How much does philosophy matter in practice?

The definition of intelligence, natural or artificial, and consciousness appears to be extremely evasive and leads to apparently never-ending discourse. In intellectual company, this discussion can be quite enjoyable (in the absence of suitable company, books such as The Mind’s I by Hofstadter and Dennett can offer stimulation).

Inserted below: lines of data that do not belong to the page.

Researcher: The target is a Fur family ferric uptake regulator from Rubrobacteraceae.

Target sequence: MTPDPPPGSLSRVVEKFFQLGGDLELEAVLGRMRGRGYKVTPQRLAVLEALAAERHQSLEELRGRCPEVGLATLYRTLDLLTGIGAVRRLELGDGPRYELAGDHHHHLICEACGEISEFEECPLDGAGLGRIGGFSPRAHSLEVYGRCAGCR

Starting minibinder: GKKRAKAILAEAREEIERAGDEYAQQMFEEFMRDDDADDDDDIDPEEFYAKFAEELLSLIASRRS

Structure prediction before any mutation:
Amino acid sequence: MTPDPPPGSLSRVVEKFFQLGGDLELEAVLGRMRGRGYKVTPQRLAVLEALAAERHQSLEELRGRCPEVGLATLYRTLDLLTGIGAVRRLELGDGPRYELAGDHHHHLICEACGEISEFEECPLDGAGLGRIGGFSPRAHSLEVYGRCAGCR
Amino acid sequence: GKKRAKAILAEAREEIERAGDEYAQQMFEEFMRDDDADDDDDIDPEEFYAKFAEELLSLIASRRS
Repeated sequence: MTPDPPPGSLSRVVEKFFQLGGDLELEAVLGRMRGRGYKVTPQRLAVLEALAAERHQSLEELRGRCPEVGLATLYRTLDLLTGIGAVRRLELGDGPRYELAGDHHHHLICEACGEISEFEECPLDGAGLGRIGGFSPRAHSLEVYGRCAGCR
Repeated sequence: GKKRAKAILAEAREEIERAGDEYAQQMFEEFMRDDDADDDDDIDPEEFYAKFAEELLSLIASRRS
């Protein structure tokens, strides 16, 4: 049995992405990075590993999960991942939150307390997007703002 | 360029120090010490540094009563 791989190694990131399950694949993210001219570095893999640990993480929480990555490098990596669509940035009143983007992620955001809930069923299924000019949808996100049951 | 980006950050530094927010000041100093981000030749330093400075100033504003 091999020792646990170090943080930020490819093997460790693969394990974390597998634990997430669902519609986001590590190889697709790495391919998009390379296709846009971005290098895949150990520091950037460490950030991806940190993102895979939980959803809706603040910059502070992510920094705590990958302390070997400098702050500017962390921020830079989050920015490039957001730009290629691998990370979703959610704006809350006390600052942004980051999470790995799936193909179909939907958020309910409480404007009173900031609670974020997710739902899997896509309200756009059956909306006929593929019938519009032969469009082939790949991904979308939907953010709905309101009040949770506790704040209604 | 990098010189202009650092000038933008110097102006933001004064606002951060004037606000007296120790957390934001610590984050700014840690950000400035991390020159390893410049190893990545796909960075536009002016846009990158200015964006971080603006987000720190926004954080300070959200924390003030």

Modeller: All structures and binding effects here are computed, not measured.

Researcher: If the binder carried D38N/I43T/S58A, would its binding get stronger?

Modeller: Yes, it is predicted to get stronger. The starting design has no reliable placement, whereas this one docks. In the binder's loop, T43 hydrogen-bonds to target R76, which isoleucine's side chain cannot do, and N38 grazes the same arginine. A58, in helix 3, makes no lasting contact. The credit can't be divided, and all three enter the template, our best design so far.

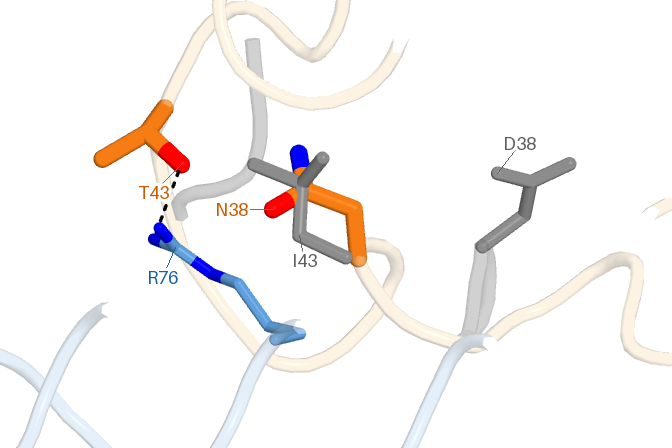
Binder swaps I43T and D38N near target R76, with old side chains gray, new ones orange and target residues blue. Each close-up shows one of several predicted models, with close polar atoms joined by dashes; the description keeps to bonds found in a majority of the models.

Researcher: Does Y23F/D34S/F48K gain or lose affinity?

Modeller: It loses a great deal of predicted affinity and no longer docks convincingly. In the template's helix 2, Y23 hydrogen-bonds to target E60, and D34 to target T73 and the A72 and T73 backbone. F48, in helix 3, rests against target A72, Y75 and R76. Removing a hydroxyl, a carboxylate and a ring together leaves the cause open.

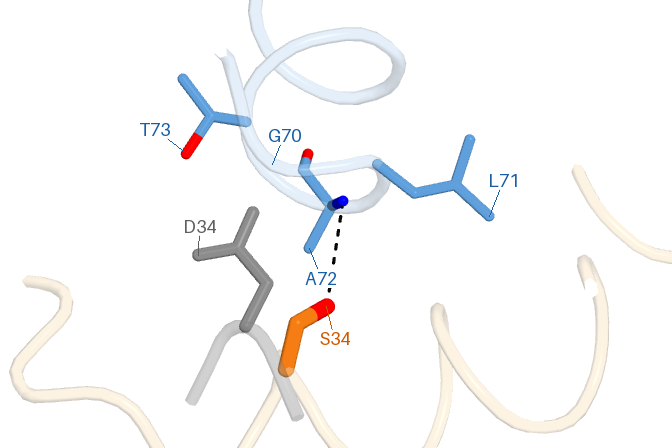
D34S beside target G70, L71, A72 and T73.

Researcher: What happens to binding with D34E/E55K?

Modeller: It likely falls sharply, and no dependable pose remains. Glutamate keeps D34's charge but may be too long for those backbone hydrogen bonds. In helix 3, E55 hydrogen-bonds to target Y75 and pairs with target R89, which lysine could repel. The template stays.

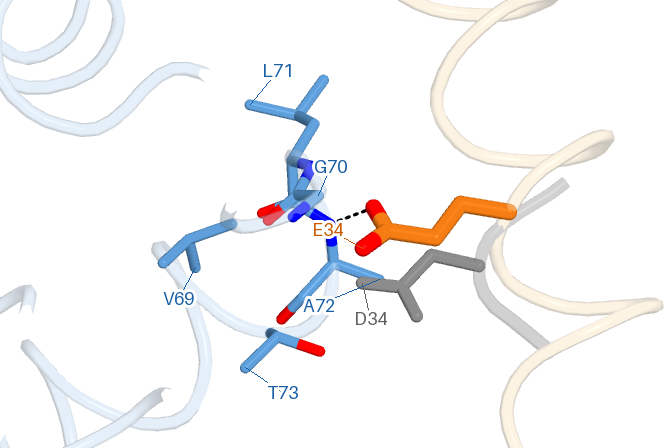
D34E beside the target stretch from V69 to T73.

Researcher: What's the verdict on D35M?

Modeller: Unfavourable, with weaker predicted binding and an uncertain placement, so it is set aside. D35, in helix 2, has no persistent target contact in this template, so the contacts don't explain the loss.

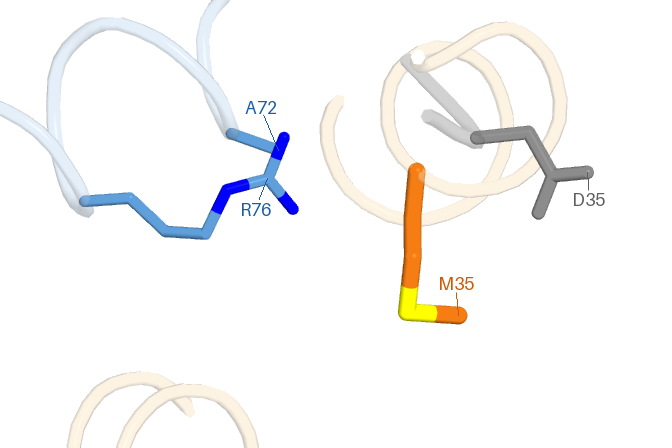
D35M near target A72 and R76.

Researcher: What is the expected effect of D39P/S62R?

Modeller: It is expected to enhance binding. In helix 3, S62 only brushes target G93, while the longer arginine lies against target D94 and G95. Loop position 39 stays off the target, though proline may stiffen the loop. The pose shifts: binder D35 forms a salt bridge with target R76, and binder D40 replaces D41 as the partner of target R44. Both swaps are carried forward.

However, as John McCarthy pointed out, the philosophy of AI is “unlikely to have any more effect on the practice of AI research than philosophy of science generally has on the practice of science.” Thus, we’ll continue investigating systems that are helpful in solving practical problems without asking too much whether they are intelligent or just behave as if they were.

General vs narrow AI

When reading the news, you might see the terms “general” and “narrow” AI. So what do these mean? Narrow AI refers to AI that handles one task. General AI, or Artificial General Intelligence (AGI) refers to a machine that can handle any intellectual task. All the AI methods we use today fall under narrow AI, with general AI being in the realm of science fiction. In fact, the ideal of AGI has been all but abandoned by the AI researchers because of lack of progress towards it in more than 50 years despite all the effort. In contrast, narrow AI makes progress in leaps and bounds.

Strong vs weak AI

A related dichotomy is “strong” and “weak” AI. This boils down to the above philosophical distinction between being intelligent and acting intelligently, which was emphasized by Searle. Strong AI would amount to a “mind” that is genuinely intelligent and self-conscious. Weak AI is what we actually have, namely systems that exhibit intelligent behaviors despite being “mere“ computers.